On assiste alors à une expérience de cœur à cœur avec l’autre ayant comme médium l’amour de Dieu qui se donne. C’est par Lui avec Lui et en Lui que se réalise cet acte spirituel. Un amour qui s’accueille en toute gratuité pour être redonné de la même façon. Et plus nous le donnons, plus il nous est donné. Nous faisons alors une expérience de la bonté de Dieu pour toute l’humanité dont nous faisons partie.

Finalement, considérant tout ce que nous perdons lorsque nous retenons le pardon à l’autre, on comprend mieux la mise en garde de Jésus à la fin de la parabole où Il nous dit qu’Il nous retirera le pardon que nous avons déjà reçu si nous ne pardonnons pas à notre tour.
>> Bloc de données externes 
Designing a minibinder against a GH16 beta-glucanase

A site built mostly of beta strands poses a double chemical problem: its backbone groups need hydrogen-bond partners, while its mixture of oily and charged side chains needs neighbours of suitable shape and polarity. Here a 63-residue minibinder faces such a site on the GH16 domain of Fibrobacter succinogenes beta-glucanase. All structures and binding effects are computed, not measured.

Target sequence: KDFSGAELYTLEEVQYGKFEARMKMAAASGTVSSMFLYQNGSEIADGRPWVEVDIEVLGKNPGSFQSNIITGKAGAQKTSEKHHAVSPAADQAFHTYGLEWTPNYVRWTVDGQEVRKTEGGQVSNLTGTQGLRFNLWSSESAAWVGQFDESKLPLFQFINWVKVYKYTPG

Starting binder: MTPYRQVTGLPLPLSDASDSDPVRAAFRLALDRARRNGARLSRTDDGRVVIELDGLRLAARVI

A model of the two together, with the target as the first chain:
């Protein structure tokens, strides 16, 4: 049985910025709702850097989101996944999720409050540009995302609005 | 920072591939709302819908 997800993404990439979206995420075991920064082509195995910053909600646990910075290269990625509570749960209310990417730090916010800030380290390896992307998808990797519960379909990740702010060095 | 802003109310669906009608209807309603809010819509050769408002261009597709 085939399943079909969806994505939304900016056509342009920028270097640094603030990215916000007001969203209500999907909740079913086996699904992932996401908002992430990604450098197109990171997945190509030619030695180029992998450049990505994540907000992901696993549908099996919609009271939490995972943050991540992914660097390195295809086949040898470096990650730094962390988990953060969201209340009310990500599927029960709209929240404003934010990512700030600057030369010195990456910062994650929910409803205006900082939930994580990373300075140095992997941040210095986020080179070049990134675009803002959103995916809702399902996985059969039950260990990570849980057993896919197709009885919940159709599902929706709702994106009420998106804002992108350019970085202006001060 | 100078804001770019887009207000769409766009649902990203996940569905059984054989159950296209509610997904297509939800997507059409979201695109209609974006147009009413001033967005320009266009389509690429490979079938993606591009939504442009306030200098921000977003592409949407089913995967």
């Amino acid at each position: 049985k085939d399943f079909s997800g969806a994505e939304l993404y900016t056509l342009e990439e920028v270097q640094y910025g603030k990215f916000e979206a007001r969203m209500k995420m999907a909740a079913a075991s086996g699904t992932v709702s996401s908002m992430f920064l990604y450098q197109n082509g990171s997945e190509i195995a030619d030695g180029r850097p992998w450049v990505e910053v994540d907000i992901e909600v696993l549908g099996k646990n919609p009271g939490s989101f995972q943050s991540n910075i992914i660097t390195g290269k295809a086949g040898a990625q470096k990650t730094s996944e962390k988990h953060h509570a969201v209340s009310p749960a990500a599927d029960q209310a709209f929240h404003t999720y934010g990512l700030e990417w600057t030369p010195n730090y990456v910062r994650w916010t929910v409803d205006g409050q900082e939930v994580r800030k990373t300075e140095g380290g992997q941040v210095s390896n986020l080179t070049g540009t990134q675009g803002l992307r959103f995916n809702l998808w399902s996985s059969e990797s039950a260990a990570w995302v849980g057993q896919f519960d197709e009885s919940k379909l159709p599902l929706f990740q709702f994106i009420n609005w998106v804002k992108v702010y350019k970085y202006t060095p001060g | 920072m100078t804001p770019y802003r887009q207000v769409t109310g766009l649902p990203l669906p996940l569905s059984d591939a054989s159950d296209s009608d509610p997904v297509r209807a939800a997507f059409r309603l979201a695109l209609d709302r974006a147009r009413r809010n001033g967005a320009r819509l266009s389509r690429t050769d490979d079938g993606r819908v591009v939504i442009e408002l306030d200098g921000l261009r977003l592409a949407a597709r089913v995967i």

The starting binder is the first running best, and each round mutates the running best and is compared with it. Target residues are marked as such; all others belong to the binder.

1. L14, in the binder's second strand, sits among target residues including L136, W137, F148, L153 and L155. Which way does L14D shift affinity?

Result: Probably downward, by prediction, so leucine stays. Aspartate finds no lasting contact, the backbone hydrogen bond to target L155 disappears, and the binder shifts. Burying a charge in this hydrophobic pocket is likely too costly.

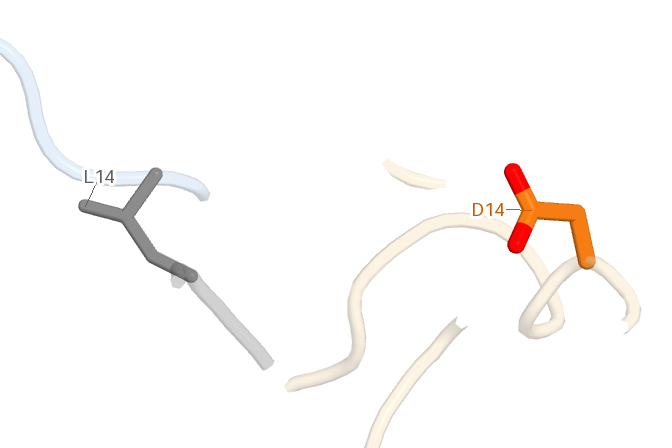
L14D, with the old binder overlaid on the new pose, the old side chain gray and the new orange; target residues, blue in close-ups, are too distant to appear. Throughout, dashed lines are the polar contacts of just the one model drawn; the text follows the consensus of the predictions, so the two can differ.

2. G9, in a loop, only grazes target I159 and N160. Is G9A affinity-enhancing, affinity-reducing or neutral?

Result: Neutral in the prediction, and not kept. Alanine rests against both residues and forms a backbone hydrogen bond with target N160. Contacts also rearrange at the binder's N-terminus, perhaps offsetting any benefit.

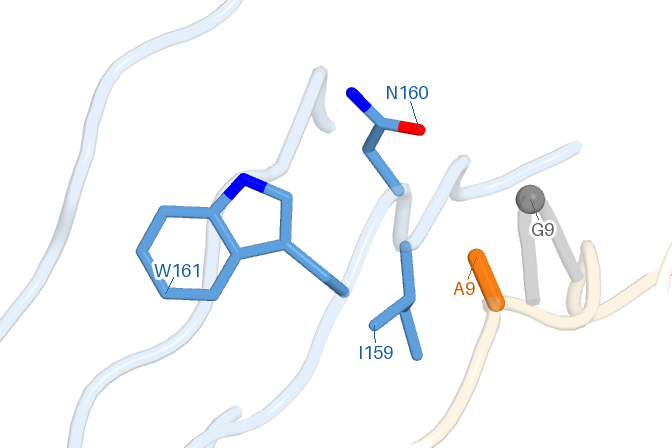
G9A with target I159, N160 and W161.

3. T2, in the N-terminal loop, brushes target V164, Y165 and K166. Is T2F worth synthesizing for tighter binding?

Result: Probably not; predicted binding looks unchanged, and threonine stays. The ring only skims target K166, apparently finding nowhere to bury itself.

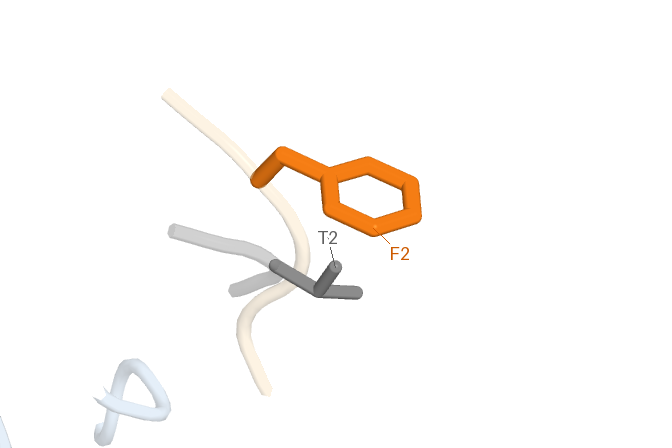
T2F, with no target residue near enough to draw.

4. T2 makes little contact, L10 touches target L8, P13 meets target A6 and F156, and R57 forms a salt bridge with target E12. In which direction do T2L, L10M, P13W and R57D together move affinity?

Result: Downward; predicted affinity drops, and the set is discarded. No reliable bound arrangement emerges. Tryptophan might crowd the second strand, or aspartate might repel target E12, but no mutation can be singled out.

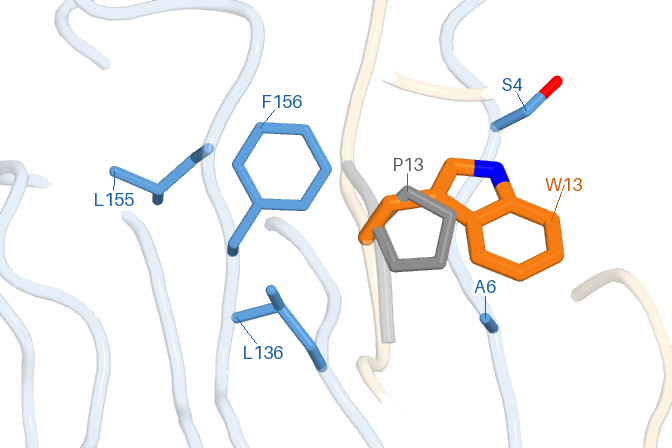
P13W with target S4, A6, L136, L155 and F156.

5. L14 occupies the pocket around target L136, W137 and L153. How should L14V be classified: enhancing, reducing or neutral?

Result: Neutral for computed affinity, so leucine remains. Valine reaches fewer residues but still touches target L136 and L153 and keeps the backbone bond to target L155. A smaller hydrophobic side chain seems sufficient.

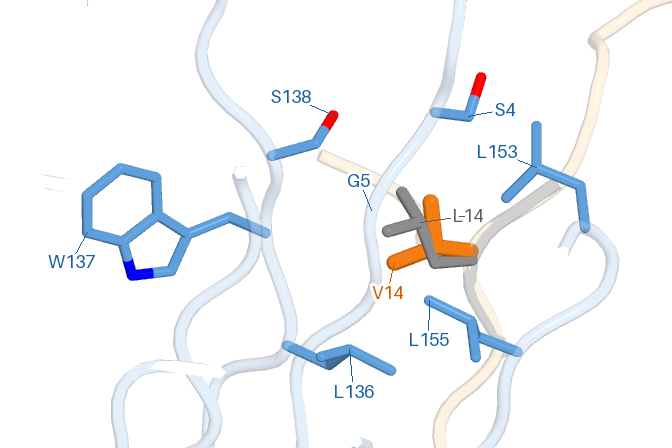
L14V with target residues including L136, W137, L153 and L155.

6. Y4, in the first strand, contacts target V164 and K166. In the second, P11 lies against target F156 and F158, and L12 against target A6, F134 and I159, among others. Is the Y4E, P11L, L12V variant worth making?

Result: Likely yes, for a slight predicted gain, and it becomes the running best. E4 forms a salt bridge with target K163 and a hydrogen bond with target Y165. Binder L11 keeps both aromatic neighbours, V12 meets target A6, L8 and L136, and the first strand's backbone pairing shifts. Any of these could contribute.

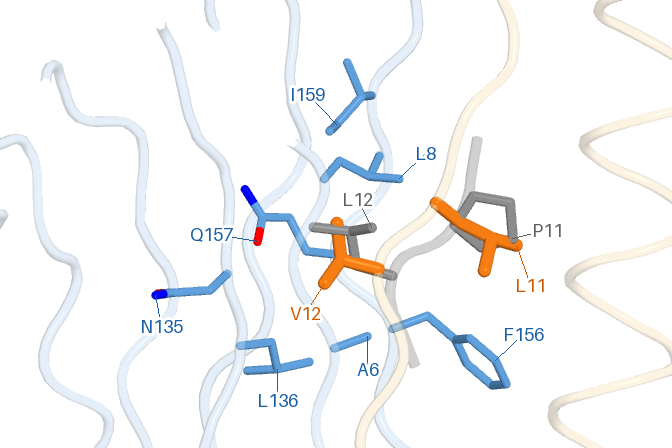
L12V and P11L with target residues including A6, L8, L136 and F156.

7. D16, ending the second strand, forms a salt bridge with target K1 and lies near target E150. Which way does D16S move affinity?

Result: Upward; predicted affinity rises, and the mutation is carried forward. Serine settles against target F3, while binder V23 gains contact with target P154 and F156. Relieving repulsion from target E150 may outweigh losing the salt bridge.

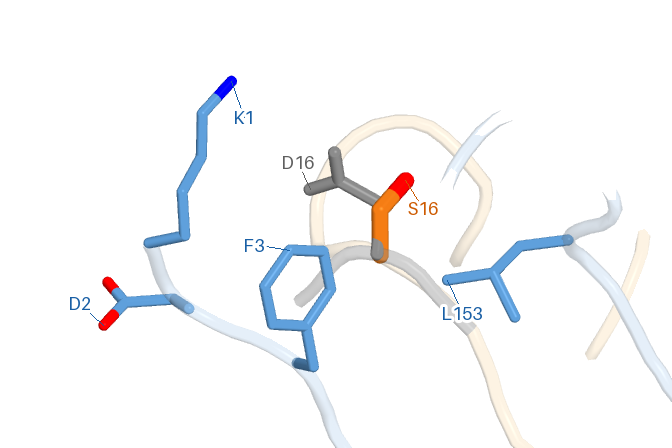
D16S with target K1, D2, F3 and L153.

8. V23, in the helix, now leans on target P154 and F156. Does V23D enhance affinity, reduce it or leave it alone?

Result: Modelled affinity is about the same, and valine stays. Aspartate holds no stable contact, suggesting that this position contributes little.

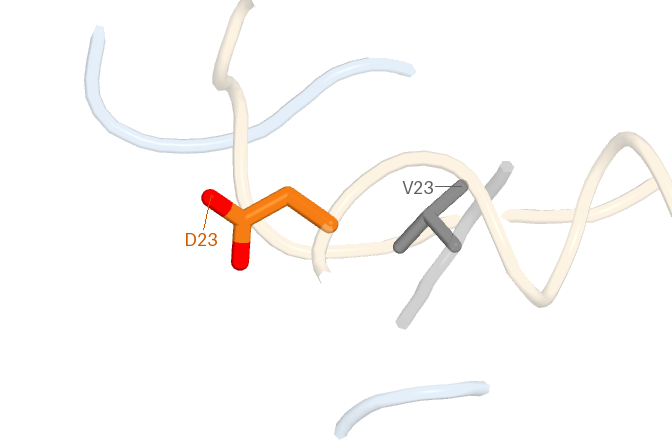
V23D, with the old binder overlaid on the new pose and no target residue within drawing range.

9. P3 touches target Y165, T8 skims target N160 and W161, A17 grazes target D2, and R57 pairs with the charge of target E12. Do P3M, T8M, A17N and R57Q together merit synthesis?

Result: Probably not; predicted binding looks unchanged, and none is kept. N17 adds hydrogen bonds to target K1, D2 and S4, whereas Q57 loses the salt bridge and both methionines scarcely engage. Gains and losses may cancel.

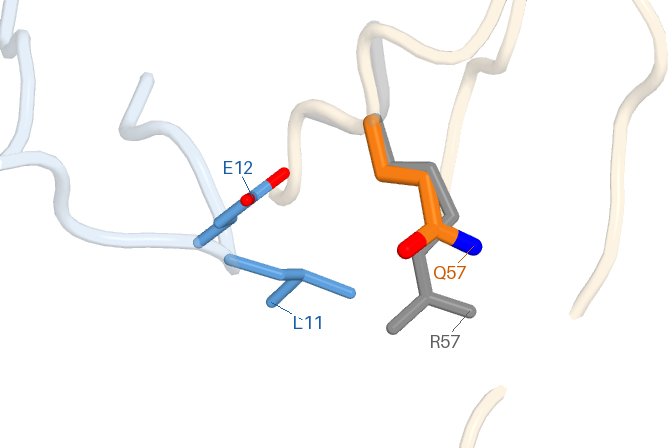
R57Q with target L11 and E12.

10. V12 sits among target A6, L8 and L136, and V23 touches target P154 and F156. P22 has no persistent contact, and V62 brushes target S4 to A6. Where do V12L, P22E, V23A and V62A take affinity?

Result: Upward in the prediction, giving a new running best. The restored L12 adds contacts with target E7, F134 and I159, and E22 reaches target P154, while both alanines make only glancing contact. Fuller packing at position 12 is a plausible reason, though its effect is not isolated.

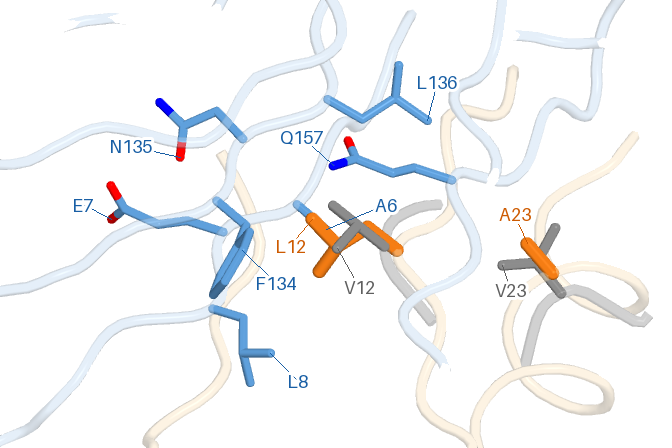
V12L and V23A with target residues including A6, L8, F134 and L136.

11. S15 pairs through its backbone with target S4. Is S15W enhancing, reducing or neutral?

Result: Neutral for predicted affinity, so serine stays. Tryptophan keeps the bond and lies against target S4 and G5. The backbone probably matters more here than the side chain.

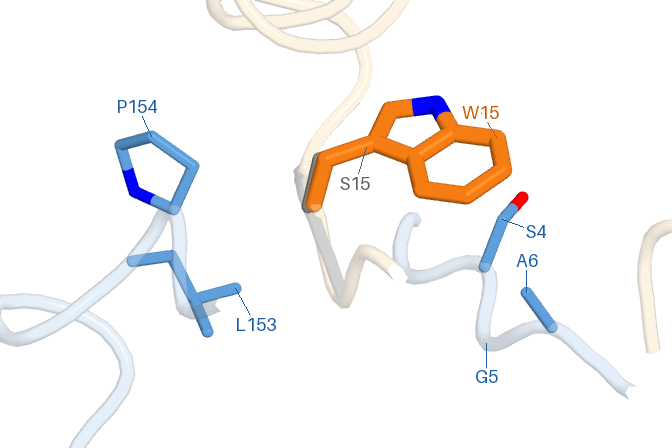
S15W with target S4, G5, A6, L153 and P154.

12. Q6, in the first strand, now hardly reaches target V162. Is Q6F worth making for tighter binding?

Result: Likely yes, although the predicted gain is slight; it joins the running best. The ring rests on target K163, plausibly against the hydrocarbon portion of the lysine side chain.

En effet, il peut arriver qu’ayant reçu le pardon de Dieu, on retrouve une telle puissance de vie, qu’inconsciemment on oublie le don qui nous a été fait et notre mission de le retransmettre. Dans d’autres cas, comme le serviteur de la parabole, on n’accueille pas le pardon avec le cœur. Alors, on ne comprend pas ce qui nous arrive de si extraordinaire, et nous ne voyons pas l’intérêt à le redonner. C’est alors que le don se tarit en nous.

Le pardon ouvre à la relation à Dieu autant pour celui ou celle qui le donne que pour celui ou celle qui le reçoit. C’est une manière pour Dieu de rejoindre toute personne qui s’est perdue en coupant volontairement ou non sa relation au Divin.

Ainsi, comportons-nous avec justesse divine envers l’autre comme le Seigneur se comporte envers nous-mêmes. Pour nous aider, Dieu nous a envoyé son Fils incarné dans notre dimension humaine pour nous montrer que c’est possible d’y parvenir. N’hésitons pas à Lui demander de nous aider pour vivre et faire vivre à d’autres cette ouverture à l’amour de son Père.

Bonne continuation dans l’approfondissement du mystère du pardon.